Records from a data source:
****************

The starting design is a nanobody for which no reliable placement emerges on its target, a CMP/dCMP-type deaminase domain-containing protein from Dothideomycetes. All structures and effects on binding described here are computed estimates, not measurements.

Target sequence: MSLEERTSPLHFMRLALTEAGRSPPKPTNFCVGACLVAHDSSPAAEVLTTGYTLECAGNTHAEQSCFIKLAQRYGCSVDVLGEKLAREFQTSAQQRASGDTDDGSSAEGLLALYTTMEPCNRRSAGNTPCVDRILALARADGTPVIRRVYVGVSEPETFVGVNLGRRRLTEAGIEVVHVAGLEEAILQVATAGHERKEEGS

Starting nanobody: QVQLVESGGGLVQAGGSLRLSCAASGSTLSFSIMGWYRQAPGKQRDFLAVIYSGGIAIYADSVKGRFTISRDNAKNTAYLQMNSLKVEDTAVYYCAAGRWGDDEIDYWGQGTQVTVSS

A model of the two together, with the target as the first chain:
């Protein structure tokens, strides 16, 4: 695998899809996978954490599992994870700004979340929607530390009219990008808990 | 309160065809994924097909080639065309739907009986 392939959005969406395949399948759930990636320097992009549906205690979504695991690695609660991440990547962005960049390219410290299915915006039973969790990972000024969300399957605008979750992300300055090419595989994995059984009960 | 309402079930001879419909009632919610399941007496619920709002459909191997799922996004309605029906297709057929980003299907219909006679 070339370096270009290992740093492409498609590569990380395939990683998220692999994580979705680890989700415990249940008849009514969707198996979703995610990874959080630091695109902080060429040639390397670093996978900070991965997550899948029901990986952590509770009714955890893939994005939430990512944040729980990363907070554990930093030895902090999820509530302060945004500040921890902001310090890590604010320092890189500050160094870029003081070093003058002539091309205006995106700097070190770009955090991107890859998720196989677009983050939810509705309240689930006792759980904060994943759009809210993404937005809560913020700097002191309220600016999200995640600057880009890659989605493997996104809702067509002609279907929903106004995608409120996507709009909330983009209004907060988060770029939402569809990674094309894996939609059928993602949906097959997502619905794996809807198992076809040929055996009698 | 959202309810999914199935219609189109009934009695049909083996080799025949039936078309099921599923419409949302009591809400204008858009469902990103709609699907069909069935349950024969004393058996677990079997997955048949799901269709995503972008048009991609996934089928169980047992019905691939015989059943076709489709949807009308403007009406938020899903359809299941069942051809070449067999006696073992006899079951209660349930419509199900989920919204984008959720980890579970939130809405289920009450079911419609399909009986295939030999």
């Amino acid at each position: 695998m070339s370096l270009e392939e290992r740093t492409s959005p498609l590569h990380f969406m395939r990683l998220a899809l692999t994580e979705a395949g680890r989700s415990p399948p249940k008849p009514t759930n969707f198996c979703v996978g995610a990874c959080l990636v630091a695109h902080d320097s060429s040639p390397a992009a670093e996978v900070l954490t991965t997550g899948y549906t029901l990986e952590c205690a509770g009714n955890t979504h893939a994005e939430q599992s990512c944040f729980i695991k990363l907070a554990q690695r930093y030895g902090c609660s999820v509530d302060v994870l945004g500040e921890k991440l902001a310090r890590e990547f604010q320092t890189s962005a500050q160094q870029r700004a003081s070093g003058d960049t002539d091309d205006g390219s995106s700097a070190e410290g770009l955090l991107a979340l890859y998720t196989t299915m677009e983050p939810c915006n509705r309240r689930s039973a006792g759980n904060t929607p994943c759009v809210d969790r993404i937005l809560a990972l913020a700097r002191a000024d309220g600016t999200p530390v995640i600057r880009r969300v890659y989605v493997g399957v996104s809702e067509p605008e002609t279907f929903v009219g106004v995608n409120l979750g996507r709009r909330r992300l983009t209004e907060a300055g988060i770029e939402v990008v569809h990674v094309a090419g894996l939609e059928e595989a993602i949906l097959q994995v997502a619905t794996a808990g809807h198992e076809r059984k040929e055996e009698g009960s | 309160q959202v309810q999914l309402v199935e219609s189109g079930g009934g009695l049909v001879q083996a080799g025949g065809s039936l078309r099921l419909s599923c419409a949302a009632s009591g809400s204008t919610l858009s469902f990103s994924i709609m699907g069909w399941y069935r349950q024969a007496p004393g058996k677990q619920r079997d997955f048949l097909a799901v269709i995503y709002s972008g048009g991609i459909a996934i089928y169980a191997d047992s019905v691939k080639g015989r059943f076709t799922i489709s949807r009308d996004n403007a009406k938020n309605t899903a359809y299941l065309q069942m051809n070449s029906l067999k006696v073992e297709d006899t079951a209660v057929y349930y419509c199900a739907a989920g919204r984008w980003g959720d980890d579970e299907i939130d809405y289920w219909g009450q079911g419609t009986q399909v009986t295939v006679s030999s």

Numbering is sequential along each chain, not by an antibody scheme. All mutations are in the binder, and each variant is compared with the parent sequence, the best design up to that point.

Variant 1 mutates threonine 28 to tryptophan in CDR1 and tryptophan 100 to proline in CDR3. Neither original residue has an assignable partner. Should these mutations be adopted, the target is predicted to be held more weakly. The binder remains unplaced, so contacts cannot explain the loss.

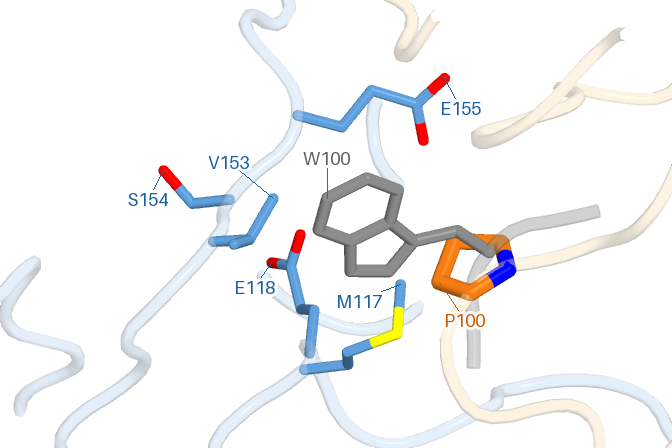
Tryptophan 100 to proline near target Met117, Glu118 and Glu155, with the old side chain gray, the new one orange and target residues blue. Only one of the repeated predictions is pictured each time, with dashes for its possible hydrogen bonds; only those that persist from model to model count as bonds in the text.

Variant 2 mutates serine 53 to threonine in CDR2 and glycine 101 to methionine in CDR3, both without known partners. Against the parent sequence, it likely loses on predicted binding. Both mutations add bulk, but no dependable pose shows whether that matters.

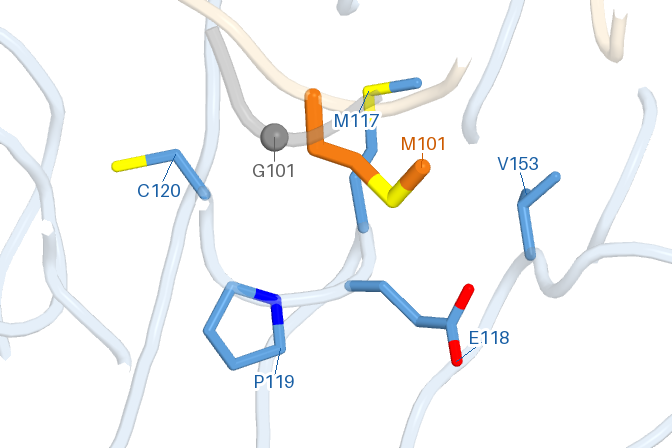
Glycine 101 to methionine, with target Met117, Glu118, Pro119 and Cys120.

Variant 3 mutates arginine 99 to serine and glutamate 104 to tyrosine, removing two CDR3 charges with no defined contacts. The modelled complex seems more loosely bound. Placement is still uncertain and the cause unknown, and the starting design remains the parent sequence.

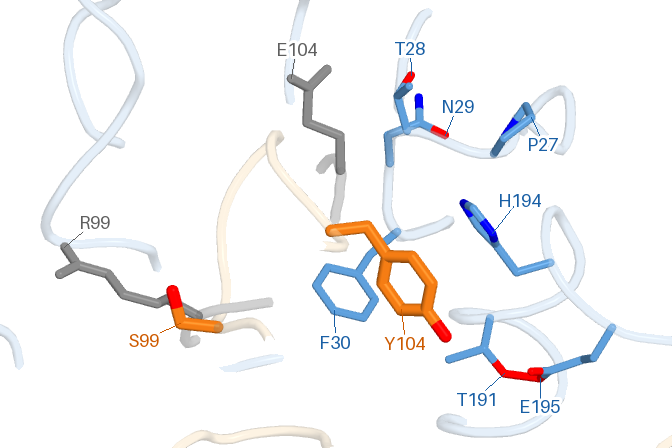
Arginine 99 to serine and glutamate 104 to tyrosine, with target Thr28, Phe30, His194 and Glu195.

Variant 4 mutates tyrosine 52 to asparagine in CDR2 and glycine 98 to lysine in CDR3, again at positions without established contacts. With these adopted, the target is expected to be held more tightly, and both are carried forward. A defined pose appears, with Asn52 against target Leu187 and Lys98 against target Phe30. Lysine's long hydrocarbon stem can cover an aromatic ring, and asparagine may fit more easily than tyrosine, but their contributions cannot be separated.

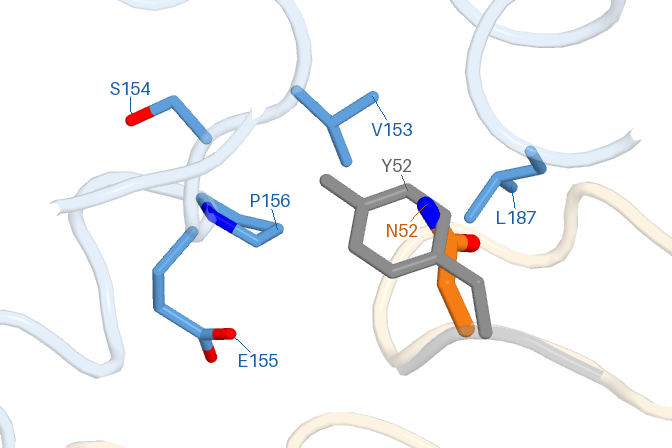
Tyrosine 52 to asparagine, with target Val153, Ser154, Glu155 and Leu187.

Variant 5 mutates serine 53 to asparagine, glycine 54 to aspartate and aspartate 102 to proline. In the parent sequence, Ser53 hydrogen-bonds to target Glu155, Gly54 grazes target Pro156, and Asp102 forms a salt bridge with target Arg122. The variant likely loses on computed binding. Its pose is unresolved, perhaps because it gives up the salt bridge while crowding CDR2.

****************

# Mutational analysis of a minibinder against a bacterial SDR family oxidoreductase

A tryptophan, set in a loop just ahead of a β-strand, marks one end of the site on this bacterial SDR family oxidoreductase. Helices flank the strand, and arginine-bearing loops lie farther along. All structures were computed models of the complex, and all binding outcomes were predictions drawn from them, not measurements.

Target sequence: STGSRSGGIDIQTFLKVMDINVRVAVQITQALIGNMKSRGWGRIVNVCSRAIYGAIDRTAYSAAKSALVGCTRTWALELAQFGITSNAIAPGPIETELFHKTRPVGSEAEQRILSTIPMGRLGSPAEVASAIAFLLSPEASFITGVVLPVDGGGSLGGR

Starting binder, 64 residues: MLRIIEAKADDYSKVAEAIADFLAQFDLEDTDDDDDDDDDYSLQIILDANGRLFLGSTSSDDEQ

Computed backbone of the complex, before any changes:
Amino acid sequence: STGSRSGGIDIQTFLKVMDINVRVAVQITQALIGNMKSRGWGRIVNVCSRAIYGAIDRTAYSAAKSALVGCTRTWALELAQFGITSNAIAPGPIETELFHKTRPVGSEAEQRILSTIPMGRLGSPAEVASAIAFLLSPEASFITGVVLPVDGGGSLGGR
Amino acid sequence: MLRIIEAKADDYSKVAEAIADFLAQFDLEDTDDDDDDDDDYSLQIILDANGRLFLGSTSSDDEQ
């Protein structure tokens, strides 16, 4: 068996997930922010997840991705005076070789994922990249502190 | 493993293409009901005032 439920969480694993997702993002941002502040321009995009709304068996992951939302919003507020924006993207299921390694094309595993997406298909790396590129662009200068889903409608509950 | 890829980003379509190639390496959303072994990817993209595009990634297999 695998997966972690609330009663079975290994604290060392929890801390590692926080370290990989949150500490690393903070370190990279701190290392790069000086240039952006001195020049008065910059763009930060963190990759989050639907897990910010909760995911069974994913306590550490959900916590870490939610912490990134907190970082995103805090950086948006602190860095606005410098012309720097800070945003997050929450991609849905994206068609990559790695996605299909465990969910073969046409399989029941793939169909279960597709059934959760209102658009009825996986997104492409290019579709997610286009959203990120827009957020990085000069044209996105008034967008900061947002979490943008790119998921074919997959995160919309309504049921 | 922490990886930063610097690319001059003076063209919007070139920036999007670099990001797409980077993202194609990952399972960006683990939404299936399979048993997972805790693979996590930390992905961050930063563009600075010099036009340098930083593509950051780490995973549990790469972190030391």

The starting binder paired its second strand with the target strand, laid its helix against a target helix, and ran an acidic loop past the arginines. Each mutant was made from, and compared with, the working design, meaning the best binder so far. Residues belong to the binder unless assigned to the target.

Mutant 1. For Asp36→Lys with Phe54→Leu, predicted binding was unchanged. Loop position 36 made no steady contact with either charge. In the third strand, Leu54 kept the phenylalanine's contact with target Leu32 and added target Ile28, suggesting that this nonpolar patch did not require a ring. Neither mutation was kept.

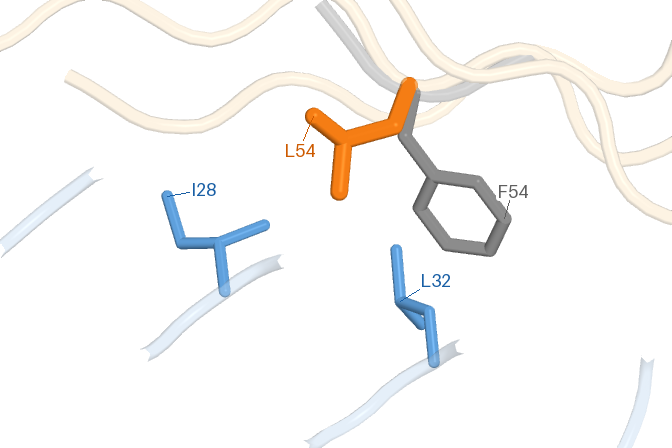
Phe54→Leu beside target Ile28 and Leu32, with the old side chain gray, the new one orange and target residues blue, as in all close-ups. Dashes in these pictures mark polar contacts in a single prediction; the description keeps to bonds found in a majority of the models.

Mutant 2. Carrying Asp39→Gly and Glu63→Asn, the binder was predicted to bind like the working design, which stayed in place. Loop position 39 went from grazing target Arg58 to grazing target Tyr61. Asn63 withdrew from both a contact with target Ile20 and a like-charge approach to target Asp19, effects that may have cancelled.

****************

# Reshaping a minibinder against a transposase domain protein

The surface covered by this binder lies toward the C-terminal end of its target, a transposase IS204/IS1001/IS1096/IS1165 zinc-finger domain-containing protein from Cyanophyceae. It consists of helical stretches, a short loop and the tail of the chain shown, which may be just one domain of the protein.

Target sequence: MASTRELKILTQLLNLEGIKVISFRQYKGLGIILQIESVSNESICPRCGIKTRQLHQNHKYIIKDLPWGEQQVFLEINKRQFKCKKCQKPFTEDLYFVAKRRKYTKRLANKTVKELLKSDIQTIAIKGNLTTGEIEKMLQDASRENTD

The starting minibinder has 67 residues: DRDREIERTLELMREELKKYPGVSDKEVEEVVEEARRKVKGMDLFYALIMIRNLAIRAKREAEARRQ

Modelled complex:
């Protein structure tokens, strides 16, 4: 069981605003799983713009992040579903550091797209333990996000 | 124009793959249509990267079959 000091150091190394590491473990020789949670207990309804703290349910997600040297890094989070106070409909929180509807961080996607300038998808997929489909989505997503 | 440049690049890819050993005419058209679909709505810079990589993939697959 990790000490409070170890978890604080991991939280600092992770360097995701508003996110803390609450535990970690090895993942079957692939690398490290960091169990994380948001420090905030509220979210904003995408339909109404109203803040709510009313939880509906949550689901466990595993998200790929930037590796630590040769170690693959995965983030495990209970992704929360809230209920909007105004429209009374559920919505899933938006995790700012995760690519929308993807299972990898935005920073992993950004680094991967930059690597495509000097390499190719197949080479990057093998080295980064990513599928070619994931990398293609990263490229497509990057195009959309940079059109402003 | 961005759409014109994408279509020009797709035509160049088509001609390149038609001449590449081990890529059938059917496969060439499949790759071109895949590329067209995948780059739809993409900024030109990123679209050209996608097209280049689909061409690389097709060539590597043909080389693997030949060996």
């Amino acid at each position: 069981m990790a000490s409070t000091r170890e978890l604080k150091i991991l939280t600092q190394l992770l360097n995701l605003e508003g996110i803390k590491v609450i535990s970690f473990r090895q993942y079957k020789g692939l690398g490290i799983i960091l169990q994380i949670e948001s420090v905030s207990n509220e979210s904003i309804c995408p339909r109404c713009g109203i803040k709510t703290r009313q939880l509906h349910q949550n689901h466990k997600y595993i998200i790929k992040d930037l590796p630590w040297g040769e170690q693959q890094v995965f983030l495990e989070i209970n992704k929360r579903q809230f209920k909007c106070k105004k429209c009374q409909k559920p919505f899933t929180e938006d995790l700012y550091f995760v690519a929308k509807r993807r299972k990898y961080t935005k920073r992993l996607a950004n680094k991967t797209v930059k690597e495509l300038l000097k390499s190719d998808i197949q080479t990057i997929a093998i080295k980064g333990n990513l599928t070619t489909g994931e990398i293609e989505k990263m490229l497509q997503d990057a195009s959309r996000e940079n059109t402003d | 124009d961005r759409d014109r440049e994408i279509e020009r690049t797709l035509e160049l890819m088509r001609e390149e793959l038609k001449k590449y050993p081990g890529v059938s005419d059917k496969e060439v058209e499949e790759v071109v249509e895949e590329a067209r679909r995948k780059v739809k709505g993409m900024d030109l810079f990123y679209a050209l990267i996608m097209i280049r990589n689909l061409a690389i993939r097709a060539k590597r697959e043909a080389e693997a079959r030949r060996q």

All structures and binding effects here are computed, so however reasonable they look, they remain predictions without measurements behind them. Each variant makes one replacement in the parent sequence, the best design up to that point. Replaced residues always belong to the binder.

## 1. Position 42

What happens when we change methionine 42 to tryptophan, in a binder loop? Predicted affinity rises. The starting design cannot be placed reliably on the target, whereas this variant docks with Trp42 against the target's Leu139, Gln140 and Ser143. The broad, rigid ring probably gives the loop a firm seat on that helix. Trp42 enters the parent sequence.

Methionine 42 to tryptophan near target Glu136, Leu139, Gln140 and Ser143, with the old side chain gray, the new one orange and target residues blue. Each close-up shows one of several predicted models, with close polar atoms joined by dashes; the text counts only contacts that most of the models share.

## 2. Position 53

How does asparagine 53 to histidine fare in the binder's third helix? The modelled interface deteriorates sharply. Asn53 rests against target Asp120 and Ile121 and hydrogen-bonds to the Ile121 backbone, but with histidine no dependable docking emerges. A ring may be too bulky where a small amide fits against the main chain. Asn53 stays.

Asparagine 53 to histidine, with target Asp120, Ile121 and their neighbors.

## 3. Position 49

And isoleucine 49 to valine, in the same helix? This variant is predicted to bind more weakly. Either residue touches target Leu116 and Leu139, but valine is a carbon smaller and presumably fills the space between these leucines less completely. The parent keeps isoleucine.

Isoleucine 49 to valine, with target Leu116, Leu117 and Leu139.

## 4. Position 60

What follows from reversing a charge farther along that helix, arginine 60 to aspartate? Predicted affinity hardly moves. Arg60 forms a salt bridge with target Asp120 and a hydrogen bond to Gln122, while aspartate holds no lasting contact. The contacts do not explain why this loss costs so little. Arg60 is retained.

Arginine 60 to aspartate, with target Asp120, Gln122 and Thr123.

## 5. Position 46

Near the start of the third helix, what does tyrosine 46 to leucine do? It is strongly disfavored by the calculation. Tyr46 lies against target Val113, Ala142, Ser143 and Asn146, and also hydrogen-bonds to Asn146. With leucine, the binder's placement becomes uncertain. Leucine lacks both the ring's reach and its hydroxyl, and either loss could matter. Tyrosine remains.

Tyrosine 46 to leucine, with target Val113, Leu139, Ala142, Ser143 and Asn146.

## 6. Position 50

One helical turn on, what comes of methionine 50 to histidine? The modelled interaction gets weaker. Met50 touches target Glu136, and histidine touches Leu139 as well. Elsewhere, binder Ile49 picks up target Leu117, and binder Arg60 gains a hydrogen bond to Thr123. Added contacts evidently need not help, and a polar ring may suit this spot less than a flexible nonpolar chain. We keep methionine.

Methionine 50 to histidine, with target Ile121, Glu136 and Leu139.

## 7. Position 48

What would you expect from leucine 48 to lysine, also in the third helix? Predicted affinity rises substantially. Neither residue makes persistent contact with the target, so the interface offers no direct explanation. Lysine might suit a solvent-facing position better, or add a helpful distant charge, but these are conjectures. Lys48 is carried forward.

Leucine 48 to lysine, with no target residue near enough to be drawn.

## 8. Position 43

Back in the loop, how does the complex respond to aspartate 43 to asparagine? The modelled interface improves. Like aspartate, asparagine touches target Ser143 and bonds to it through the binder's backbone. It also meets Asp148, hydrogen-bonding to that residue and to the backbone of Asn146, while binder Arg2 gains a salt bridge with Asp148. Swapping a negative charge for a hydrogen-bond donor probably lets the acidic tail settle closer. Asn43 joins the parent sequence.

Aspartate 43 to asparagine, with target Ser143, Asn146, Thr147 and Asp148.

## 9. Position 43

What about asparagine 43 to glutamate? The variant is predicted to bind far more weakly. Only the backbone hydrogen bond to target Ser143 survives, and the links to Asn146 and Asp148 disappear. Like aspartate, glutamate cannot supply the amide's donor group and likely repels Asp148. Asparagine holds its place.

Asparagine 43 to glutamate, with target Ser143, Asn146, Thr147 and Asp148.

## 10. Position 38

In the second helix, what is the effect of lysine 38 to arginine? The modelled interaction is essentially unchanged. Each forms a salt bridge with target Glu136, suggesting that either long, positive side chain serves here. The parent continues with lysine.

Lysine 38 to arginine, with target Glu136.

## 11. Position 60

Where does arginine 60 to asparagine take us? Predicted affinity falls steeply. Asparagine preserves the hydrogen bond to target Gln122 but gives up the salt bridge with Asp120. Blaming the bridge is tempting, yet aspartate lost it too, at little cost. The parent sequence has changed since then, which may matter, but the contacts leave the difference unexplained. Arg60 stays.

****************

Work task:
Look through the records above for the word "minibinder" and state how many lines contain it, giving the number alone.

Result of the task:
3